Riley to speak at Watson Bird Club meeting
Published 5:19 am Thursday, March 31, 2016
The Margaret H. Watson Bird Club invites the public to its meeting on Thursday at the Farmville-Prince Edward Community Library with interesting conversation over snacks at 6:40 p.m. followed by Dr. Robert Riley speaking on “The Prothonotary Warbler Project in Virginia.”
Prothonotary warblers are beautiful golden birds with blue-gray wings; they are most commonly found in swamps and along streams and lake edges. These tiny birds nest in tree cavities low over water. Riley’s presentation will focus on the breeding ecology of this beautiful bird and the challenges it faces in each stage of its life history. He will discuss the long-term research and conservation effort being conducted in Virginia to enhance the breeding success of this watch list species.
Riley is professor emeritus at VCU where he retired in January 2015 after 37 years as professor of economics and professor in the Center for Environmental Studies. He established and operates the major prothonotary warbler research site at the Dutch Gap Conservation Area and has been part of the VCU Prothonotary Warbler Study since 1995. Riley oversees two other prothonotary project sites he established, one at White Bank Park, also in Chesterfield County, and another at Northwest River Park in Chesapeake.
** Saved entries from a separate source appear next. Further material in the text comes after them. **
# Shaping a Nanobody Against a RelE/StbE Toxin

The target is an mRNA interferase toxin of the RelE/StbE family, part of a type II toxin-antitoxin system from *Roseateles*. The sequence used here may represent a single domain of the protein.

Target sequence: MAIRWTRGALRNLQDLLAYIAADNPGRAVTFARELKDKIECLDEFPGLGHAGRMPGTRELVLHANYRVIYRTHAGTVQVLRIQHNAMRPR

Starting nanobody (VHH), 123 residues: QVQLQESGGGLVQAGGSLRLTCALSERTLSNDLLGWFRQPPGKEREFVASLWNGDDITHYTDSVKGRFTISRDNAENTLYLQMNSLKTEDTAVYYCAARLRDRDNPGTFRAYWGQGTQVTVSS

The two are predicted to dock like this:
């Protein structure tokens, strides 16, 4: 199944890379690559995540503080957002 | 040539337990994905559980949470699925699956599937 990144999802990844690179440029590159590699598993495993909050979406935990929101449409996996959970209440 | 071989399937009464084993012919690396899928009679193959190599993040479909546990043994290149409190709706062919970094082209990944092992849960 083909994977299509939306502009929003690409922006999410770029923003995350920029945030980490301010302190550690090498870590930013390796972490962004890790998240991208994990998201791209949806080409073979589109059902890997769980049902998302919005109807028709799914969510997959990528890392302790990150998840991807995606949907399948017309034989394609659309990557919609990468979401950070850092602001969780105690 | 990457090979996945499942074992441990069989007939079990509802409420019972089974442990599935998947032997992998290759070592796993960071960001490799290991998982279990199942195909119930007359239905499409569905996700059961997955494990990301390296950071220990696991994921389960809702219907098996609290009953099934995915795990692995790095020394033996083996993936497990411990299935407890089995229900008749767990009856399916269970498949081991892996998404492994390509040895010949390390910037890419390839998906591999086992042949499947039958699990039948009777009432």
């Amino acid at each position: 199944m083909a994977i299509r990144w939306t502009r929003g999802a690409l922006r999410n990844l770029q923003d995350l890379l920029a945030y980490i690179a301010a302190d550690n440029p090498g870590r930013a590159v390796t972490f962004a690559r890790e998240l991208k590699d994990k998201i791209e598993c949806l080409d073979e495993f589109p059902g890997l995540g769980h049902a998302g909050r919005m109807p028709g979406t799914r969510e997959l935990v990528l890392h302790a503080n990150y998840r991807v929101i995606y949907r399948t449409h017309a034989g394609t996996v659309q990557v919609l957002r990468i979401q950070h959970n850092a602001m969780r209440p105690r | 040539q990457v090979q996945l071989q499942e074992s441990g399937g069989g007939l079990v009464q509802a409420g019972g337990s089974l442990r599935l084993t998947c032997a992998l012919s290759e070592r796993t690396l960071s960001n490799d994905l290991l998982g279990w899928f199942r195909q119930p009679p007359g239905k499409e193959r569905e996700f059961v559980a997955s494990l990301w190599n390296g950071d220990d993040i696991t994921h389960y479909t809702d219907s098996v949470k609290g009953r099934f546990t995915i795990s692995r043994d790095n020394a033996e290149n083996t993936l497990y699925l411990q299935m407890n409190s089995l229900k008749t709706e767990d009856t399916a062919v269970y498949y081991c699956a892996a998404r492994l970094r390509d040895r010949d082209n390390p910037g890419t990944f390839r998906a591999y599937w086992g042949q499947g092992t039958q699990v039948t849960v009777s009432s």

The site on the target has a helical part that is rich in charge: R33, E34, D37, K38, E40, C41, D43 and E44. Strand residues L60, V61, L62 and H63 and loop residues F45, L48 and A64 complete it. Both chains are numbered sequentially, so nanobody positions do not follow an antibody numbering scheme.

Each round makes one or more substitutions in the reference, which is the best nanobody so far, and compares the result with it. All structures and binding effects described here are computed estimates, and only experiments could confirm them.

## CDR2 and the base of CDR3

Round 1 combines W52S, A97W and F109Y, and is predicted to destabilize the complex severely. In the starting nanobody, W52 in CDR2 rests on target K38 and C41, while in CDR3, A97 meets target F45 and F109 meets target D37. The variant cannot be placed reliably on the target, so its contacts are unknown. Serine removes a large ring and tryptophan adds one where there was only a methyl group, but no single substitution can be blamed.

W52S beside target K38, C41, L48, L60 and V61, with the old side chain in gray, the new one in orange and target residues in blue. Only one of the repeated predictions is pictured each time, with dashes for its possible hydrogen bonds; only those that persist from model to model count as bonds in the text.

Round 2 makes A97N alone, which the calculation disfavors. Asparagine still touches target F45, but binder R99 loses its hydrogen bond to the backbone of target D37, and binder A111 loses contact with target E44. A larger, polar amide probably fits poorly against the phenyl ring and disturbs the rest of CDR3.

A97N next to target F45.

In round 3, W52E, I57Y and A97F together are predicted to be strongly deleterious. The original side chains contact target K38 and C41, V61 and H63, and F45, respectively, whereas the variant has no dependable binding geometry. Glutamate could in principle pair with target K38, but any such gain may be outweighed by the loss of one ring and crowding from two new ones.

He also established and oversees two monitoring avian productivity and survivorship stations in central Virginia for the Institute for Bird Populations. Those stations are operated with the help of numerous skilled volunteers from the Richmond Audubon Society. Each fall he operates one and oversees two other Northern Saw-whet Owl banding stations on the central piedmont of Virginia as part of the national monitoring program, Project Owlnet.
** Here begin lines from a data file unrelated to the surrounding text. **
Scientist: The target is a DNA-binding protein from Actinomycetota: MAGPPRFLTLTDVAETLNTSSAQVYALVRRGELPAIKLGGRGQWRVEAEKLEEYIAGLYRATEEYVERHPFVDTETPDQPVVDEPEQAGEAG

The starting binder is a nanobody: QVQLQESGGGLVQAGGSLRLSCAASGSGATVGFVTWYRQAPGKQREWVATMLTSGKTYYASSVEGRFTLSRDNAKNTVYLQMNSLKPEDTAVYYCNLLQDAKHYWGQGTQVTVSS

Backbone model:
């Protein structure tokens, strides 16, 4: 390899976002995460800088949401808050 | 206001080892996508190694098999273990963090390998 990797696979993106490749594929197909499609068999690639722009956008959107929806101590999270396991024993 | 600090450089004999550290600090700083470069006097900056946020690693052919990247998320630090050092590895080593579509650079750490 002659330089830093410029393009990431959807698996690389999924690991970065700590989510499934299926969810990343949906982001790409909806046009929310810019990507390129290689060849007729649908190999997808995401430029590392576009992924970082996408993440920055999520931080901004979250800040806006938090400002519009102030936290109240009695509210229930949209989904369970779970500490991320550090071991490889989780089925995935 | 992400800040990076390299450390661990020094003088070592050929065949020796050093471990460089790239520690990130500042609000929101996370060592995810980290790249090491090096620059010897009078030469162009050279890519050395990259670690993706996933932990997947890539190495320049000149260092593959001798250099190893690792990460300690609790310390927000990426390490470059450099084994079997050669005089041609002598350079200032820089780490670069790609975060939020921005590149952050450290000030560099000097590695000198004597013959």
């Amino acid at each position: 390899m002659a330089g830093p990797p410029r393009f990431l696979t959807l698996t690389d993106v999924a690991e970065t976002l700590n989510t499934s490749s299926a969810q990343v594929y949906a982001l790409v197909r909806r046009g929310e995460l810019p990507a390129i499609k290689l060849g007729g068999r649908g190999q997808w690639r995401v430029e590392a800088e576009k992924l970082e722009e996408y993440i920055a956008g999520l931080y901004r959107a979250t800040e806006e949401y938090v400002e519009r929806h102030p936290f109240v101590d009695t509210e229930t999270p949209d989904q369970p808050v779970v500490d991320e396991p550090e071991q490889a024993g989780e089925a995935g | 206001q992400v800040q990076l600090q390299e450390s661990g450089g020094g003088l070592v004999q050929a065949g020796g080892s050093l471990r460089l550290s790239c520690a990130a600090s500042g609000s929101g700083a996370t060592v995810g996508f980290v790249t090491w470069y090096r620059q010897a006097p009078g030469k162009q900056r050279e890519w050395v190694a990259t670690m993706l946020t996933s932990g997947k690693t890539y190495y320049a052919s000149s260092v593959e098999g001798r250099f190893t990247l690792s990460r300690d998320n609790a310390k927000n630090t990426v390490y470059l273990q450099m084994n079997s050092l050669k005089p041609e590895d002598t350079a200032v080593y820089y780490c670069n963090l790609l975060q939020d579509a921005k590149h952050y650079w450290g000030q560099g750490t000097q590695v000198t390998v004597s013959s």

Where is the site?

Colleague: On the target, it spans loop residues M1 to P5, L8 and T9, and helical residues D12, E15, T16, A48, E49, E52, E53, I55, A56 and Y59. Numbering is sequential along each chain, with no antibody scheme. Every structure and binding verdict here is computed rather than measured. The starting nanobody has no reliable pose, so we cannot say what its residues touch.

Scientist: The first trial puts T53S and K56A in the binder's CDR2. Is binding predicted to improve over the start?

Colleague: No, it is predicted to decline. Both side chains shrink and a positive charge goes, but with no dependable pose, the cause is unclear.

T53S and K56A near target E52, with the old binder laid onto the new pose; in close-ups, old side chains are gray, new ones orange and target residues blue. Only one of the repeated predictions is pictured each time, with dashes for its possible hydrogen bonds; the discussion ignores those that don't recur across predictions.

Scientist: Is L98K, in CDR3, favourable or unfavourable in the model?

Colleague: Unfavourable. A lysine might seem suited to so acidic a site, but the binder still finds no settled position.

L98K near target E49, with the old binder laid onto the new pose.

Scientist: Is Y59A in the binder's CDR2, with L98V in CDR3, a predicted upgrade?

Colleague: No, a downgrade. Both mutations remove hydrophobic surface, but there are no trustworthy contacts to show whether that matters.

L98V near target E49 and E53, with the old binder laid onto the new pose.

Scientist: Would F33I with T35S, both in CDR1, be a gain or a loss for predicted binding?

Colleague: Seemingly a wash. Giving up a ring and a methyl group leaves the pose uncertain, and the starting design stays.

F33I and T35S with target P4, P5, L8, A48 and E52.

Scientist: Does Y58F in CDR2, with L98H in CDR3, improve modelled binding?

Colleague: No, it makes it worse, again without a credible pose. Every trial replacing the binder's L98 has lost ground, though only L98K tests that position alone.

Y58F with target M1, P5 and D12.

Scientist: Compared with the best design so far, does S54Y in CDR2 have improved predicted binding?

Riley served as station master at Kiptopeke for seven years and as vice president of the Coastal Virginia Wildlife Observatory for six years. He has served on or chaired 11 thesis committees in biology and environmental studies at VCU, focusing on avian research. He conducts both theoretical and applied research on avian ecology and has published papers in the Journal of Animal Ecology and the Journal of Parasitology.